A estação nem sequer vê insetos. A única chance de alguma forma de vida ser encontrada são microrganismos em lagos subglaciais, como o Lago Vostok, isolado há milhões de anos.
O que acontece com o corpo humano numa temperatura dessas?
Atletas de vários esportes costumam mergulhar em banheiras de gelo após exercícios intensos para auxiliar na recuperação muscular e reduzir a inflamação e dor. A imersão em água fria pode ajudar a diminuir o inchaço, reduzir a dor muscular e acelerar a recuperação.
Mas para sobreviver em Vostok, é preciso muito mais do que agasalhos. Normalmente, a aclimatação ao frio extremo leva de uma semana a até dois meses para os recém-chegados. No período de adaptação, sintomas como dores de cabeça, falta de ar, aumento da pressão arterial e sangramentos nasais são comuns. E ainda fica pior.
O dia a dia é uma luta mental.
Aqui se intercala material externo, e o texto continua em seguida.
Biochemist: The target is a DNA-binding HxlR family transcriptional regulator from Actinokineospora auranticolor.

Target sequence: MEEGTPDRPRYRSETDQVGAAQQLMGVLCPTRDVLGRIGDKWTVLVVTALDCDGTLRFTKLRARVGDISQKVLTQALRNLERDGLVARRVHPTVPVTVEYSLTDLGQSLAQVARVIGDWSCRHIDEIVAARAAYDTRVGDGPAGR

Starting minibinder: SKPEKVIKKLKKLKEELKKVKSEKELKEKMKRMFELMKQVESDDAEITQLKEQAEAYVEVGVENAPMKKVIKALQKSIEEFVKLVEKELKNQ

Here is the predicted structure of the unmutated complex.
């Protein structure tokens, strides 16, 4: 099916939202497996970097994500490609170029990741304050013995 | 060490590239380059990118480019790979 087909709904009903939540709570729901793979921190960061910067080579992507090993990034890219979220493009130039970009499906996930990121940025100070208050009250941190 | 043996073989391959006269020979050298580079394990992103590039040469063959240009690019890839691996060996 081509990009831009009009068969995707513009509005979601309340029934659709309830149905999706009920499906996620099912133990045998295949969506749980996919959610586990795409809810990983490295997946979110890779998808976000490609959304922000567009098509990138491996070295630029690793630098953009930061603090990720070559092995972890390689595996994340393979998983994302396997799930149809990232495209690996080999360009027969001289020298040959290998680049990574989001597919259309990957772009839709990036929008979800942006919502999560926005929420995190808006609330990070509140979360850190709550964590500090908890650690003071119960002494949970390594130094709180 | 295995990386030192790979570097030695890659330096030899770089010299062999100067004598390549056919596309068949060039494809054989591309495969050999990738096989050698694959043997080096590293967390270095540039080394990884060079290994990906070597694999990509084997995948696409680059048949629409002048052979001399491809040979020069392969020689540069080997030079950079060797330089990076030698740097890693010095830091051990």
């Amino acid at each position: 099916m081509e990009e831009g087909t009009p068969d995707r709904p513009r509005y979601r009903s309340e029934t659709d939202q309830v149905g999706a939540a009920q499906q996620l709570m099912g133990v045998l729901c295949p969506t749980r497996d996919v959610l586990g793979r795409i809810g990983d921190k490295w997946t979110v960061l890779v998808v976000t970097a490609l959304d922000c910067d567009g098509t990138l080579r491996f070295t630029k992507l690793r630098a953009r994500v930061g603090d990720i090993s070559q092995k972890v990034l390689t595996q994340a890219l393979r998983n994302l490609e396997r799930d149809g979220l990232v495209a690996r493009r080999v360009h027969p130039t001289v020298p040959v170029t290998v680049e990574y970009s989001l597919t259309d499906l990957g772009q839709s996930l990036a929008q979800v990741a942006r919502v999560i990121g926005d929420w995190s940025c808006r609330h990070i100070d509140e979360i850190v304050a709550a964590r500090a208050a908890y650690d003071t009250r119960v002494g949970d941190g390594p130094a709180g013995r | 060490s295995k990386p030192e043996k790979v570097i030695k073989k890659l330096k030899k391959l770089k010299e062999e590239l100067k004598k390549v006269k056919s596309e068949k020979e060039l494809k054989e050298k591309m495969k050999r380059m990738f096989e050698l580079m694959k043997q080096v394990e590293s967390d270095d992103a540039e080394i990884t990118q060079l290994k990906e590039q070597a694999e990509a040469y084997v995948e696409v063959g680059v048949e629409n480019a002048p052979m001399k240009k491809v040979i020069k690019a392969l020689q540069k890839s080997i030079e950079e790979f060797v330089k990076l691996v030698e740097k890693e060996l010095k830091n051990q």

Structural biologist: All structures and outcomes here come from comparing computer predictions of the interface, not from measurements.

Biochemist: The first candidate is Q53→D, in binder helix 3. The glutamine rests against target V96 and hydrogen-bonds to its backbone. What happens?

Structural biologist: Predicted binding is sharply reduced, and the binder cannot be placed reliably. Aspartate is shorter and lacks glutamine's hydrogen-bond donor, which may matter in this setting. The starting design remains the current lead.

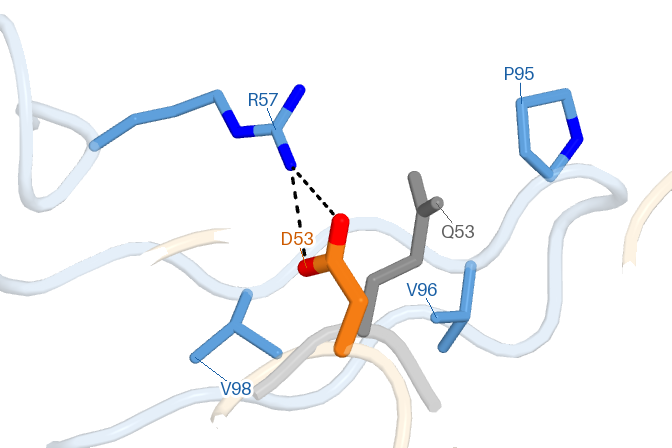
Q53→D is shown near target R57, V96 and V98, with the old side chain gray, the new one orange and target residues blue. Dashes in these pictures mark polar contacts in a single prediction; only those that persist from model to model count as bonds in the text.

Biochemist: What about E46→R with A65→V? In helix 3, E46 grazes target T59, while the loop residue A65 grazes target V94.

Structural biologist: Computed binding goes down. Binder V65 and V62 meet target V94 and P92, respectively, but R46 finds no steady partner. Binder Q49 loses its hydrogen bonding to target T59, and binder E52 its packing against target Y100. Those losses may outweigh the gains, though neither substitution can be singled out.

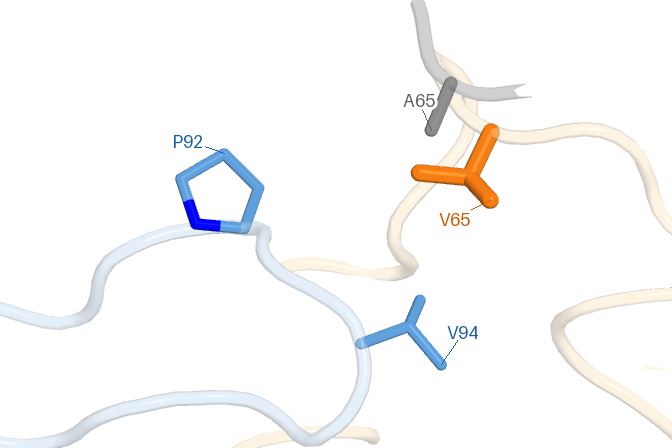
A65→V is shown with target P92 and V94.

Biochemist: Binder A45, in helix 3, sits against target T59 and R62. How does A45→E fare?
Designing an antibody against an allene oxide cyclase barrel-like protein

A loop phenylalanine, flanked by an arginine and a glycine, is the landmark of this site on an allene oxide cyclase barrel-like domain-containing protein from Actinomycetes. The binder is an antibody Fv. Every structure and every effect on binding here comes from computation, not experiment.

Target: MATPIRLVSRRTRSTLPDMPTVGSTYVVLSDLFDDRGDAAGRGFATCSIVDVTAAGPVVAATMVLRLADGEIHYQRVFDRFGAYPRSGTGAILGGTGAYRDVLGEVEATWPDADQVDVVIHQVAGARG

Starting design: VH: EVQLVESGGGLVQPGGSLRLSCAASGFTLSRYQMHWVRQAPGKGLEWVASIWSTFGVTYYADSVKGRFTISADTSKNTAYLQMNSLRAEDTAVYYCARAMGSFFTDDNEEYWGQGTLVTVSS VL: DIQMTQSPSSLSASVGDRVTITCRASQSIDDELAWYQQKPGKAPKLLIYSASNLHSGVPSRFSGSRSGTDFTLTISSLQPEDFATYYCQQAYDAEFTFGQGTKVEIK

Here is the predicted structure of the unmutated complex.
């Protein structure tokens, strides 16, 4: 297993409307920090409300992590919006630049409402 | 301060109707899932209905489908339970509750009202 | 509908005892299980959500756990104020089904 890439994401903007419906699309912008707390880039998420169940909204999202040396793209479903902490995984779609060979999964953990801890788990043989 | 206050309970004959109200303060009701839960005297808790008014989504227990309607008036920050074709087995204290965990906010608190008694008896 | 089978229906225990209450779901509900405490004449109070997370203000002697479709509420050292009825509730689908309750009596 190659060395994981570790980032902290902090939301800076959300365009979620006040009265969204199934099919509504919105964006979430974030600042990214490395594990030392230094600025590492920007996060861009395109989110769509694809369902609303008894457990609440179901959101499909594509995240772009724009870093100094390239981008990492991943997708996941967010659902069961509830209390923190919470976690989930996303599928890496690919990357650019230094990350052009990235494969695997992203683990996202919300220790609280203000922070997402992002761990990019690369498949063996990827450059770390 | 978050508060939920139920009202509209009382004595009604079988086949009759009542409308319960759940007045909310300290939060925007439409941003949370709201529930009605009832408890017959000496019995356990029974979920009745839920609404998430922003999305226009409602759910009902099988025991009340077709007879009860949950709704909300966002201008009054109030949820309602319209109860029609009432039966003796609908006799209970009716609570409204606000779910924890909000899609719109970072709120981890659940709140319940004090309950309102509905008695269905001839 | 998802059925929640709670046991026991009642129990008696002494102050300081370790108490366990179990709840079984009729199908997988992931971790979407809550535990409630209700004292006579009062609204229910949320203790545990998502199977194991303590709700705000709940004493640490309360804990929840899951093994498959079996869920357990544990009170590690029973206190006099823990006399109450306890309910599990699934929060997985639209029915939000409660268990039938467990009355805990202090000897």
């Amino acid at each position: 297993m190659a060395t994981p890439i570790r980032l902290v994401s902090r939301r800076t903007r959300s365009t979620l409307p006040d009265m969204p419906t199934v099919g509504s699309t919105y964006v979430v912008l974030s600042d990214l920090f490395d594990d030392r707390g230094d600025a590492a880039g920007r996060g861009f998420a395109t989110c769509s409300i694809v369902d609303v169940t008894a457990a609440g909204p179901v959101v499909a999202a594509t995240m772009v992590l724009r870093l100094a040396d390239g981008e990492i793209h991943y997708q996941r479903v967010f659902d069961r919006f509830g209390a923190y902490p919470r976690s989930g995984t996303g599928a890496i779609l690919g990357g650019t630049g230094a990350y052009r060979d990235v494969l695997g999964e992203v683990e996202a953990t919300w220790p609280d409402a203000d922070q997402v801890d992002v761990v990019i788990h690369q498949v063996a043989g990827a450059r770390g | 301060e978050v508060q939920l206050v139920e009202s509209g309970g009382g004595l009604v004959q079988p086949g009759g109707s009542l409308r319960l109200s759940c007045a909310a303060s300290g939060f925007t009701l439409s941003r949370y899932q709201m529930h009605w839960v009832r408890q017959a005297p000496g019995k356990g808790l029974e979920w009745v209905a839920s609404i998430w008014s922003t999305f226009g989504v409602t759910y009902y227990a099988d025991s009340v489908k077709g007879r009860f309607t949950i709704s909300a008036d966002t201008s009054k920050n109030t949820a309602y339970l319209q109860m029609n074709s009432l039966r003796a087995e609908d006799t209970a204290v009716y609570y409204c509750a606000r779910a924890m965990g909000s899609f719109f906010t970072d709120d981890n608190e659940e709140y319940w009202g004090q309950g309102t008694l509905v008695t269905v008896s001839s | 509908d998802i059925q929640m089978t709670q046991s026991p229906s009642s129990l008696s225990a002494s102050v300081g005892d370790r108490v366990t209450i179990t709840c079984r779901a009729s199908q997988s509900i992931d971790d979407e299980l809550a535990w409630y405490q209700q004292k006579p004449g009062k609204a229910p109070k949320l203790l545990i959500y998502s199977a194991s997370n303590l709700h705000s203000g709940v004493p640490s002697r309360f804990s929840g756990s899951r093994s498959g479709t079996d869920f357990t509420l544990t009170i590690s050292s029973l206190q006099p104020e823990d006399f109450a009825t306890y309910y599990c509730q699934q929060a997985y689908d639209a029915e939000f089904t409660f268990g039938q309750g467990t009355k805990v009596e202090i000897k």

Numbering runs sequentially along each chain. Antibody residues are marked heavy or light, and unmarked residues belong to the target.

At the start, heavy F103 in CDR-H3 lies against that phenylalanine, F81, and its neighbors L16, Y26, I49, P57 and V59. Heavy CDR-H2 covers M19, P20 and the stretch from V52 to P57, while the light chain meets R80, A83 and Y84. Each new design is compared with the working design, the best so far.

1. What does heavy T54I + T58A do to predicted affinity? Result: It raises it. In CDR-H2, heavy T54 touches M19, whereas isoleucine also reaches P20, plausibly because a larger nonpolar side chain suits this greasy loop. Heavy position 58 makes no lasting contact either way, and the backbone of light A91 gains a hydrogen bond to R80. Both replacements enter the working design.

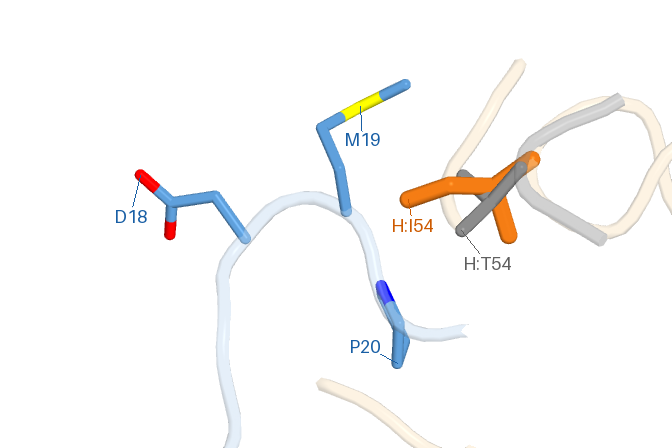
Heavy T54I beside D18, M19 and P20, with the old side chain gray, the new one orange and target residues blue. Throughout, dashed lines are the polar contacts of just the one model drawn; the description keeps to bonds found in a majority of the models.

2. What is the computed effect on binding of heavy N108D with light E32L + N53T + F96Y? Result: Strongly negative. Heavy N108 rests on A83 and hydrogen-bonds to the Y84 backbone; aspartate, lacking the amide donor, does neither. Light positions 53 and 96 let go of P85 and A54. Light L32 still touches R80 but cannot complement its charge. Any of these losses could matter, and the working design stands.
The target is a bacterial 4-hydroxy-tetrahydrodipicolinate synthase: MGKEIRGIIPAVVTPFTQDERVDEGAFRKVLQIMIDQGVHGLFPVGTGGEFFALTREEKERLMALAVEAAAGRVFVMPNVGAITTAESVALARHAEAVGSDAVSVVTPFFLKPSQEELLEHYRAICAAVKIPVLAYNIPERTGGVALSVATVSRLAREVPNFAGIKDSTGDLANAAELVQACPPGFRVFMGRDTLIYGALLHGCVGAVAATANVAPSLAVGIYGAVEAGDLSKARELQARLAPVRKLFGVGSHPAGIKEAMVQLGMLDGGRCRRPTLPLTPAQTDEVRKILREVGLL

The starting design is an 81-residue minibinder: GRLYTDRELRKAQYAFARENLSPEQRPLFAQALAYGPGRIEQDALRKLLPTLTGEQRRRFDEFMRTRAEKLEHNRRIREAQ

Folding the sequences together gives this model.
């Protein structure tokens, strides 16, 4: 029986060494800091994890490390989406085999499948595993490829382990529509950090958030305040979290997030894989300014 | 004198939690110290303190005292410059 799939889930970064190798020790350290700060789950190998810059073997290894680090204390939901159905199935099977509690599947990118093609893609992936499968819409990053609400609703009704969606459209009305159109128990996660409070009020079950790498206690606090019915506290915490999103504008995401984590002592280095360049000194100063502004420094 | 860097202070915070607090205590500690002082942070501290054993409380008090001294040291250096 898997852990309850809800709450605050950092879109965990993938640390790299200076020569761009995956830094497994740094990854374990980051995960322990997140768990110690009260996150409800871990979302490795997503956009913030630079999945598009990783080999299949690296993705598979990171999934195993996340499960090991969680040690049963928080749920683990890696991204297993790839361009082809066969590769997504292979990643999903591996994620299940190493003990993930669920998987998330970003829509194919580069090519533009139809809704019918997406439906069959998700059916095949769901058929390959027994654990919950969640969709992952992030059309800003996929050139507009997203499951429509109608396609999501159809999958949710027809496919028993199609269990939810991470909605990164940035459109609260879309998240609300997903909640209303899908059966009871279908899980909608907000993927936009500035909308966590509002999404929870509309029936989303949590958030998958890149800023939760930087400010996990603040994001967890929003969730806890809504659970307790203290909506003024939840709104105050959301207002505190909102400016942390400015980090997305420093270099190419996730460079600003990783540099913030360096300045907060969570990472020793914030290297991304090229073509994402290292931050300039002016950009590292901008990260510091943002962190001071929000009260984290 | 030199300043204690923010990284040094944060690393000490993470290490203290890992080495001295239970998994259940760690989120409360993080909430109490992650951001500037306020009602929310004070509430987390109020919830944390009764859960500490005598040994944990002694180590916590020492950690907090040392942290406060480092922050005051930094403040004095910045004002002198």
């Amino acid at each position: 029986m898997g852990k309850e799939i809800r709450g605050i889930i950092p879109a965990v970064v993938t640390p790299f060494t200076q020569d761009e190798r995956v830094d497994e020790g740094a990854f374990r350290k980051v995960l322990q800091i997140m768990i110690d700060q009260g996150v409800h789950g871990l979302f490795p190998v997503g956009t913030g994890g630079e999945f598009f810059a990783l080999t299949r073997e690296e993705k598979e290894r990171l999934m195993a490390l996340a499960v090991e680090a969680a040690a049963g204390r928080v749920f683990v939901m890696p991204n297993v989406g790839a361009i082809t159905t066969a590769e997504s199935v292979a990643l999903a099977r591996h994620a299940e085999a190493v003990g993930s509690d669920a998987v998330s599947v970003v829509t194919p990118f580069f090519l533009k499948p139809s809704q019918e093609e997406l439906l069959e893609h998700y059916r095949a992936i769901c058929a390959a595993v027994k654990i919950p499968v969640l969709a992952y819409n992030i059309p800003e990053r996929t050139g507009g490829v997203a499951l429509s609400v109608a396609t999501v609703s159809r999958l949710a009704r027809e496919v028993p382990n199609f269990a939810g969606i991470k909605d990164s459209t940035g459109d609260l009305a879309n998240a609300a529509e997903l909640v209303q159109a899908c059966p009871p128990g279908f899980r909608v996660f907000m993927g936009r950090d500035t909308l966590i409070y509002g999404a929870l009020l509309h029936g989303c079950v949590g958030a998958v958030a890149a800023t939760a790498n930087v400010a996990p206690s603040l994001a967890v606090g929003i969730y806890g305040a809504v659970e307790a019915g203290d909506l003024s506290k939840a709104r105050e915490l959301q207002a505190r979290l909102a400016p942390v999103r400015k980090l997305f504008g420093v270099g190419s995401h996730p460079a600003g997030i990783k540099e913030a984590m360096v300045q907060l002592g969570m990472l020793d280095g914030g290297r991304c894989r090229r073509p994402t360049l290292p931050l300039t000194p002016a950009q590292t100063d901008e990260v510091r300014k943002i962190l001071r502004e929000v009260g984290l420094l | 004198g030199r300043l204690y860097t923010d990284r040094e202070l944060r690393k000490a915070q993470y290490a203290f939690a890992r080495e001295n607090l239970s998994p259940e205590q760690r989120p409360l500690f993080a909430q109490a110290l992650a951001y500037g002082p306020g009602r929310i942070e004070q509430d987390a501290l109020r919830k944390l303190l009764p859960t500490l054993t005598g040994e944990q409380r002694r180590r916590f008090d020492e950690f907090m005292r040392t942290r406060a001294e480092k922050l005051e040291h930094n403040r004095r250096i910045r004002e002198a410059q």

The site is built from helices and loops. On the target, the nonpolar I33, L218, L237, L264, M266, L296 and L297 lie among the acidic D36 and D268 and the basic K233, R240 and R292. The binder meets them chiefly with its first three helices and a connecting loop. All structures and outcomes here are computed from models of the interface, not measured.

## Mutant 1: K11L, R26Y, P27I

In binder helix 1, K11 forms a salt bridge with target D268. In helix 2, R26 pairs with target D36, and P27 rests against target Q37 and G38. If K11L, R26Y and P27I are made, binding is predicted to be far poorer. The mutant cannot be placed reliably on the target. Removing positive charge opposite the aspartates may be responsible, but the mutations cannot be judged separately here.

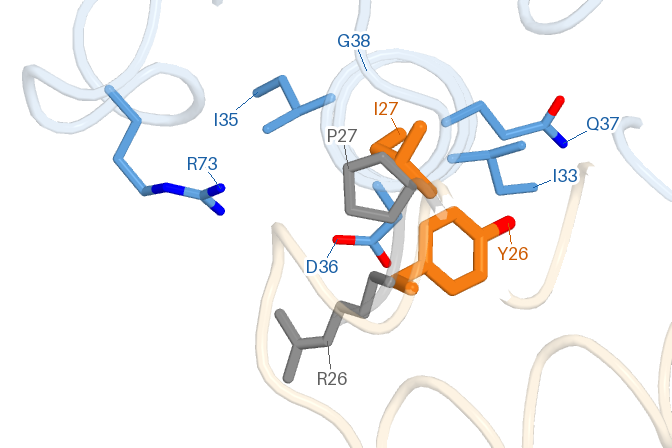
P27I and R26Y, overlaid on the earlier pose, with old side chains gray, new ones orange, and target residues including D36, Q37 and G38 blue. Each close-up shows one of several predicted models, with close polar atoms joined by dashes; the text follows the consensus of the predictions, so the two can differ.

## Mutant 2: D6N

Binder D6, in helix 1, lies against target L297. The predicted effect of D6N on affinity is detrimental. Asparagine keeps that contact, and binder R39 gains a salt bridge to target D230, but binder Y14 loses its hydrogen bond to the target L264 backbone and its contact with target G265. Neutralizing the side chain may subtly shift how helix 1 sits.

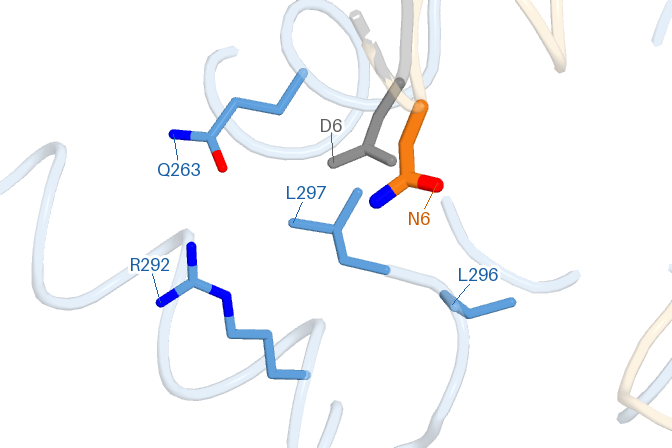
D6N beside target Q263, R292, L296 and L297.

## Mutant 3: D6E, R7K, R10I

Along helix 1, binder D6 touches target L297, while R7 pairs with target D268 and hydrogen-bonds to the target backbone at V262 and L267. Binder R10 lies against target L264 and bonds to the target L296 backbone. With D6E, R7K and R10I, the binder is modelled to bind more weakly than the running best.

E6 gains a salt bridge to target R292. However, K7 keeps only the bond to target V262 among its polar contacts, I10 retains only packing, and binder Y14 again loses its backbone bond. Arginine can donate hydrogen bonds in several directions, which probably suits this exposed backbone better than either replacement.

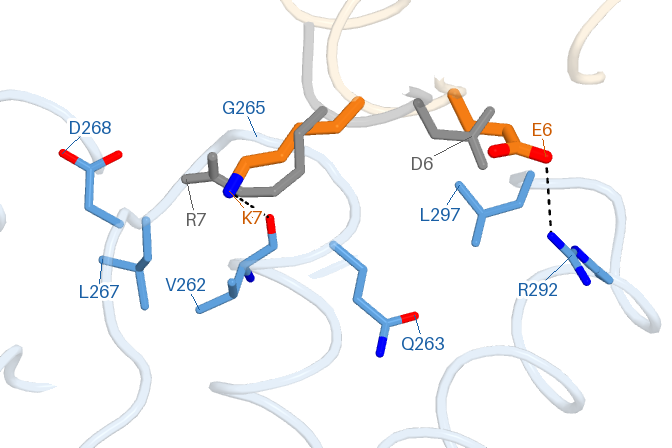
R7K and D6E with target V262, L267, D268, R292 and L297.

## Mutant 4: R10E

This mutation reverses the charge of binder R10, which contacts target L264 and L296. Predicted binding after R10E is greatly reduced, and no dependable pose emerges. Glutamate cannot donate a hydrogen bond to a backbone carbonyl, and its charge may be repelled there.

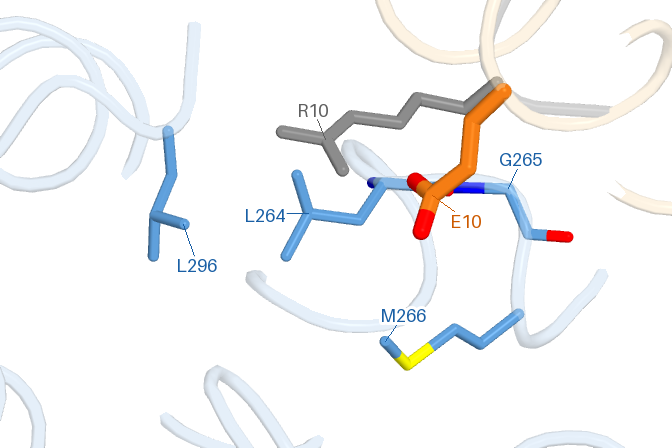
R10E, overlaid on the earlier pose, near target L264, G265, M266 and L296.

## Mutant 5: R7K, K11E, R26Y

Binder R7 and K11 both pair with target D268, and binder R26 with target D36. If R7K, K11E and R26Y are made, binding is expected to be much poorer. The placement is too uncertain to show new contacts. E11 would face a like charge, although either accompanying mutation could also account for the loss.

O isolamento total por até 8 meses, a escuridão polar constante (com direito a uma aurora boreal de quando em quando) e ausência de qualquer contato com o mundo exterior causam tontura, insônia, depressão e até alterações comportamentais conhecidas como winter-over syndrome. No ano passado, jornais russos relataram que dois pesquisadores chegaram as vias de fato após uma discussão durante uma singela partida de xadrez.

A base brasileira na Antártida já enfrentou um frio desses?
Na Estação Comandante Ferraz (base brasileira na Ilha Rei George), o registro mais baixo documentado foi de –28,5 °C, ocorrido em 5 de agosto de 1991. Nossa base está localizada numa região de tundra, um bioma caracterizado por temperaturas muito baixas, ventos fortes e solos permanentemente congelados, conhecidos como permafrost, que impedem o crescimento de árvores.
A vegetação, adaptada a essas condições, consiste principalmente de musgos, líquens, gramíneas, arbustos anões e outras plantas rasteiras. A temperatura média anual é próxima de –1,8 °C, ou seja, frio intenso, mas não chega aos extremos das regiões interiores do continente. Ainda bem.